When he walked back the way he came, he found some clothing abandoned near the waterfall.
” He’s talking about the local suicide spot, but I’m still not sure why he is telling me this.
Or maybe I just don’t want to know.
“Do you recognize this?” he asks, showing me a picture on his phone of a pale gray sweater covered in stars.
“It’s Eden’s.” My reply is so quiet I’m surprised he hears it.
“You’re sure?”
“Yes. I bought it for her.”
“It was found by the cliffs on the coast path,” he says, then pauses as though waiting for me to fill in the gaps.
I don’t want to. An uncomfortable silence parks itself between us like a no-man’s-land of unspoken words.
Then he stares at me, and I stare at him, both trying to process the things we think but don’t say. I blink first.
“Are you saying that my wife has committed suicide?”
“No. We can’t be sure of anything yet,” he tells me, but his face says something different. “We know that your property was broken into and that her car was stolen last night—”
“By that woman pretending to be Eden. Have you found her? Have you found the car?”
“No.”
“This must be a mistake. My wife was here last night—” I start to say, then I begin to frantically search for Eden.
I leave the kitchen without a word of explanation and look in every room downstairs.
When I don’t find her there, I run upstairs and do the same.
I end my search in our bedroom, where her side of the bed has clearly not been slept in.
I snatch my mobile phone from the bedside table, impatiently stab the screen with my finger, find my recent calls, and dial Eden.
I experience a full range of emotions in the next few seconds when I hear a phone ringing in the distance.

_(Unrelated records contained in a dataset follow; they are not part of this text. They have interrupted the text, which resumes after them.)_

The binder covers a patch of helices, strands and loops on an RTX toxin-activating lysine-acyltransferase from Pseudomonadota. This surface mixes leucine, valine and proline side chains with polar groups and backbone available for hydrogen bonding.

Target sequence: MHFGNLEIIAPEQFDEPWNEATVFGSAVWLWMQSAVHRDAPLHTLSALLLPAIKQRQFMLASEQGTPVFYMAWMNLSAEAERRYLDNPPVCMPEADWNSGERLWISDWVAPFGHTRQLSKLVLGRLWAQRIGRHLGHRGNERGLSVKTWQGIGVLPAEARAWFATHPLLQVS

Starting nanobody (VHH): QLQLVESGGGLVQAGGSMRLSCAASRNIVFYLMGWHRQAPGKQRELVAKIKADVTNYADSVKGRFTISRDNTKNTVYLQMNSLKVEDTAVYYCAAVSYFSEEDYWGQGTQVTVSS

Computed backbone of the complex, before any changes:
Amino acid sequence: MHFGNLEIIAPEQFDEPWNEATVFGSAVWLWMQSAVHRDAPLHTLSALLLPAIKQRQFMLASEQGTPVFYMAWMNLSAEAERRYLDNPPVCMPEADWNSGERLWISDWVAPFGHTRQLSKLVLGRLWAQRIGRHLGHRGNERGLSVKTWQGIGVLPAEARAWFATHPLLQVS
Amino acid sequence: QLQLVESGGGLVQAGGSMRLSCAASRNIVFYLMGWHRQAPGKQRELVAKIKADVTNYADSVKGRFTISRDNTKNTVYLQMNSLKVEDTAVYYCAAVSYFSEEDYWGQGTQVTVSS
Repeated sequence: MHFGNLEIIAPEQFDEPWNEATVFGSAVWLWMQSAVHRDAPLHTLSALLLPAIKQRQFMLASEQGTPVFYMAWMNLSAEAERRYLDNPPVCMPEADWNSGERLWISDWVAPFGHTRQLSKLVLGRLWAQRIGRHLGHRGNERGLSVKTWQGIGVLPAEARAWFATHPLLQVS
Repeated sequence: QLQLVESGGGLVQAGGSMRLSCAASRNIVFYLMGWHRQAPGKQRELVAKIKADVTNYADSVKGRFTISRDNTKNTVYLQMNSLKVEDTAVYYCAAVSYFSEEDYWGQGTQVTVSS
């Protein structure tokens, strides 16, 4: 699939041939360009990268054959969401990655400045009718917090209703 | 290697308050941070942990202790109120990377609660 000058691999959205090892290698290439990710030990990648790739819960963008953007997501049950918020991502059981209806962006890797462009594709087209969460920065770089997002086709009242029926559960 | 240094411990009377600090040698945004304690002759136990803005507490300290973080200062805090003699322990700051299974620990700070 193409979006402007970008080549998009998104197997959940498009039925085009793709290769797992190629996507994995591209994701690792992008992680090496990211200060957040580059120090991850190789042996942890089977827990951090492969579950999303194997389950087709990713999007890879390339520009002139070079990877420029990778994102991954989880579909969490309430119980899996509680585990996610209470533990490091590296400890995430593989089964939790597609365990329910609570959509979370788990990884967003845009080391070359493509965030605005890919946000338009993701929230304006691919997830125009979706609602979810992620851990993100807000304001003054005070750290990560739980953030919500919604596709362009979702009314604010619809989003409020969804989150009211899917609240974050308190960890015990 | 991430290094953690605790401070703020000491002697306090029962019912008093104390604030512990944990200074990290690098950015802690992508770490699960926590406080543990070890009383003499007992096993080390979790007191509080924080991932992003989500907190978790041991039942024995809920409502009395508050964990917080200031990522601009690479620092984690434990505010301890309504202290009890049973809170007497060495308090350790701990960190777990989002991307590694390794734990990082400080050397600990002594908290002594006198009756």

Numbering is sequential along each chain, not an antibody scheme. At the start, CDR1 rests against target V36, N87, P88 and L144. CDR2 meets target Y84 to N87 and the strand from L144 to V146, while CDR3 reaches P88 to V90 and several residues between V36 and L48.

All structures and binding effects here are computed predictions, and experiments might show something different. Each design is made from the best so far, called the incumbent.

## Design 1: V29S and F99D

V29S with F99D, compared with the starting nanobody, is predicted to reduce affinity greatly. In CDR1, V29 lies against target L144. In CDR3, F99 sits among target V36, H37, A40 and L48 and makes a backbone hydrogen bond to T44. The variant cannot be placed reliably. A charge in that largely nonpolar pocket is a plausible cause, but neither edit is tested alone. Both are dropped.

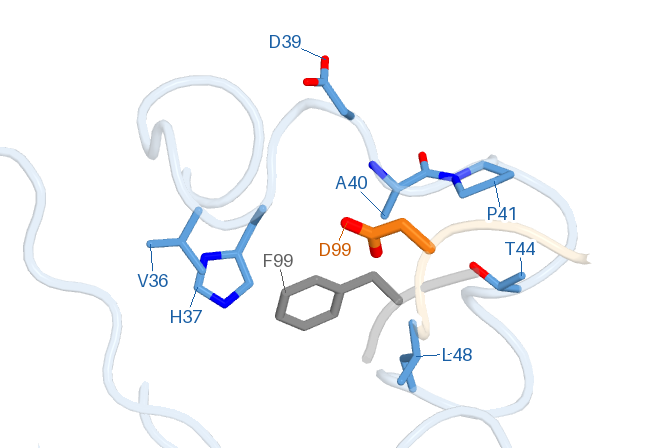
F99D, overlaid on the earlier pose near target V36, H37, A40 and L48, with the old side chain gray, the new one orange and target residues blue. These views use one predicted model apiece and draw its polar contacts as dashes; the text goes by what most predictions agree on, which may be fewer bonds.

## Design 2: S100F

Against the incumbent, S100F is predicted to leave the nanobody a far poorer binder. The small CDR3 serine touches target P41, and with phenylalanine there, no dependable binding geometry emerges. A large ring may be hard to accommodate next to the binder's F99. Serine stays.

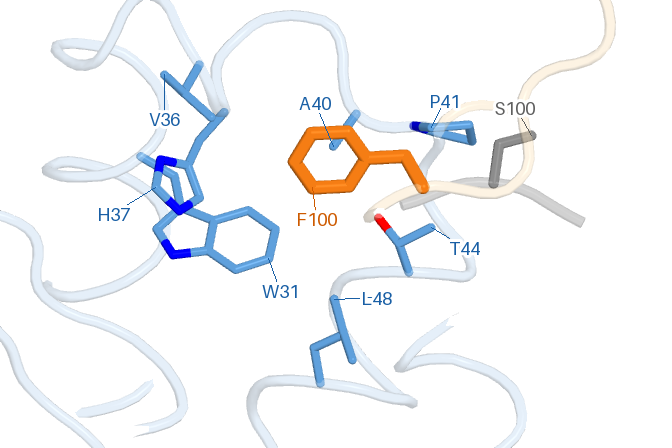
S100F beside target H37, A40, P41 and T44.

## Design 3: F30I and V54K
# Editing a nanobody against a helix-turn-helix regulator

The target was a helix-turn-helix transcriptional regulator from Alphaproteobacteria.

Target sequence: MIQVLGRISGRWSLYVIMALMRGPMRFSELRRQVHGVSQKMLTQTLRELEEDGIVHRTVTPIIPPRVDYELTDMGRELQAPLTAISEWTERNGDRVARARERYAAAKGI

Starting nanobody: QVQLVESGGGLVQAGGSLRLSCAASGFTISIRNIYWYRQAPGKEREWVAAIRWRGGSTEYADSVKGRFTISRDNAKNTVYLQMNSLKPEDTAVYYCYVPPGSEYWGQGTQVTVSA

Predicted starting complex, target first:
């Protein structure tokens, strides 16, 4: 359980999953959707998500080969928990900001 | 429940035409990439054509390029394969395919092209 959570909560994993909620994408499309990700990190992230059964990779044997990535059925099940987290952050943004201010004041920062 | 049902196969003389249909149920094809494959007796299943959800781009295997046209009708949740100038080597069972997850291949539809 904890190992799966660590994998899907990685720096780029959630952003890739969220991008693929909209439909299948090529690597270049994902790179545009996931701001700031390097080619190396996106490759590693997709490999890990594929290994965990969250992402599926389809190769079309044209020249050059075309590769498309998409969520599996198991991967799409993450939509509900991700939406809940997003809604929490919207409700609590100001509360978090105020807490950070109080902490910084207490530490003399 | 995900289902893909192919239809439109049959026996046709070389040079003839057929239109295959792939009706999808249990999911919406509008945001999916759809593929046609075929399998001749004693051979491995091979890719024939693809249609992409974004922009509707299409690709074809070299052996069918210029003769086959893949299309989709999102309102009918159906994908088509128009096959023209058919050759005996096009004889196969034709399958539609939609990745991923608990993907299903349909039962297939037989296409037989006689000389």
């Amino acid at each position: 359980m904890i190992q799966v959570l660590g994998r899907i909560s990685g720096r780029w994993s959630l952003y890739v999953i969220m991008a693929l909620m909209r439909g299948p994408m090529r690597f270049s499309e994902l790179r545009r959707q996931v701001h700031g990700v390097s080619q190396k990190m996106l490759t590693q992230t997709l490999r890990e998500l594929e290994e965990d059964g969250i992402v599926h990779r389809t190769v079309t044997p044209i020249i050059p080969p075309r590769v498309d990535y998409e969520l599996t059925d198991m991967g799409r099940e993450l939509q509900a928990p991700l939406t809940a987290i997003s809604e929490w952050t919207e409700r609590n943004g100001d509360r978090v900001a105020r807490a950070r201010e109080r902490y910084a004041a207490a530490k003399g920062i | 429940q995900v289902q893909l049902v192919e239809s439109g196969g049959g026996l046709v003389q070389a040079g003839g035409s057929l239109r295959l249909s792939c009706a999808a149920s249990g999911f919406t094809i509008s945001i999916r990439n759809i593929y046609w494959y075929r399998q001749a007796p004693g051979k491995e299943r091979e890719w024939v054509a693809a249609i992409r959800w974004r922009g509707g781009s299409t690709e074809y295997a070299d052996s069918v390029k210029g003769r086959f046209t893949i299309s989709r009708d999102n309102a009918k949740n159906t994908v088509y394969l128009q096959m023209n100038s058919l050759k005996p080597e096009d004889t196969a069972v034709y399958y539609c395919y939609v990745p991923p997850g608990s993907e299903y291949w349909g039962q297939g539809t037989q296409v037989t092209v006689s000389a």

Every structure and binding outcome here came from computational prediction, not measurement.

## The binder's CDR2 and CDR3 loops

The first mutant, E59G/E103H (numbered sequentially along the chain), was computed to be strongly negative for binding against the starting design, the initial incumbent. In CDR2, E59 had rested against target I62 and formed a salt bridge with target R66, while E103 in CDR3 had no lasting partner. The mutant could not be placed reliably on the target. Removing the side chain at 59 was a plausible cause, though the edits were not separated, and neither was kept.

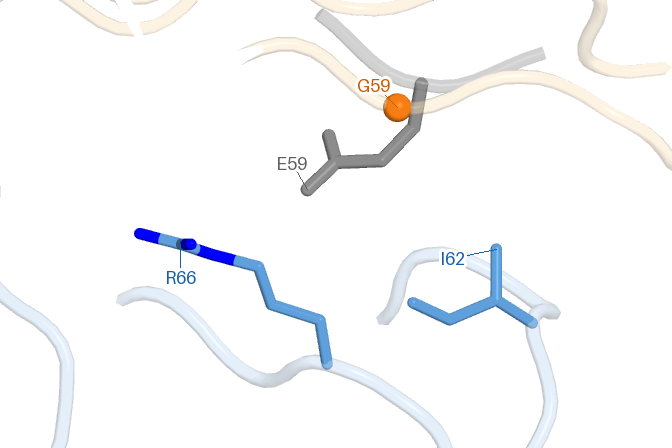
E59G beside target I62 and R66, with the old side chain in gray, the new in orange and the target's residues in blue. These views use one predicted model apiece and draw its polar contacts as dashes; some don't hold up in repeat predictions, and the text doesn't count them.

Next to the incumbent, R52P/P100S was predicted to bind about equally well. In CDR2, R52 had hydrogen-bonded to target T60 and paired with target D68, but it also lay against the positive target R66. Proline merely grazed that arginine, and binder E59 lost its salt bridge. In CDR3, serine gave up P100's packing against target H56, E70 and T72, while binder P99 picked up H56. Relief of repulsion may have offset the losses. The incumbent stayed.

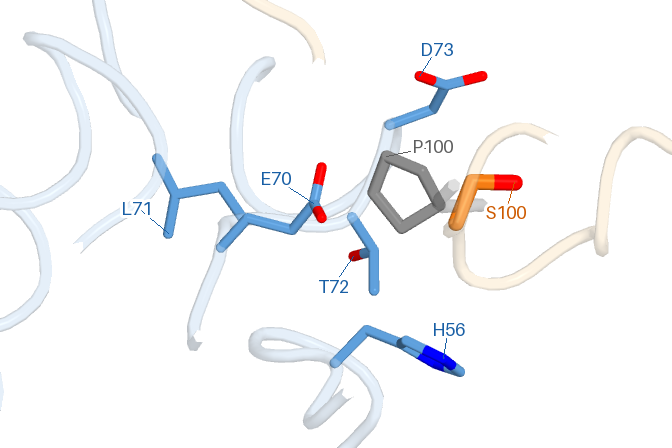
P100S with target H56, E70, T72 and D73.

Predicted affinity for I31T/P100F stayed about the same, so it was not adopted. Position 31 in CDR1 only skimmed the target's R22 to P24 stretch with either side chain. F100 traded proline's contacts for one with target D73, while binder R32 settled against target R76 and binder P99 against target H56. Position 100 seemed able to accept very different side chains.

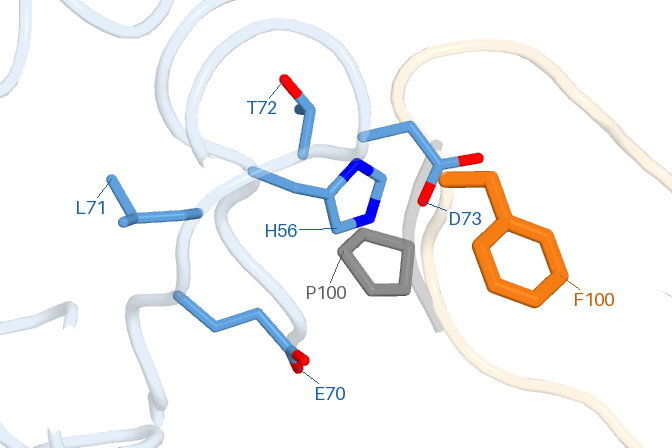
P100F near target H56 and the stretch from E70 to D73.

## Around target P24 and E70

I follow the sound, running so fast down the old stairs I almost fall—the top step is bigger than the rest and a terrible trip hazard.
I hurry back into the kitchen where the police officer is waiting.
The ringing has stopped so I dial my wife’s number again.
The sound is definitely coming from this room.
I trace it to a kitchen drawer next to where the boy cop is standing.
I yank the drawer open, and there, right at the back, is Eden’s phone. What a strange place for it to be.
The unspoken question is too loud now.
“Is my wife dead?” I ask.
“It’s too early to—”
“I am bullshit intolerant, so please don’t. Is my wife dead?”
“I’m very sorry. I think she might be.”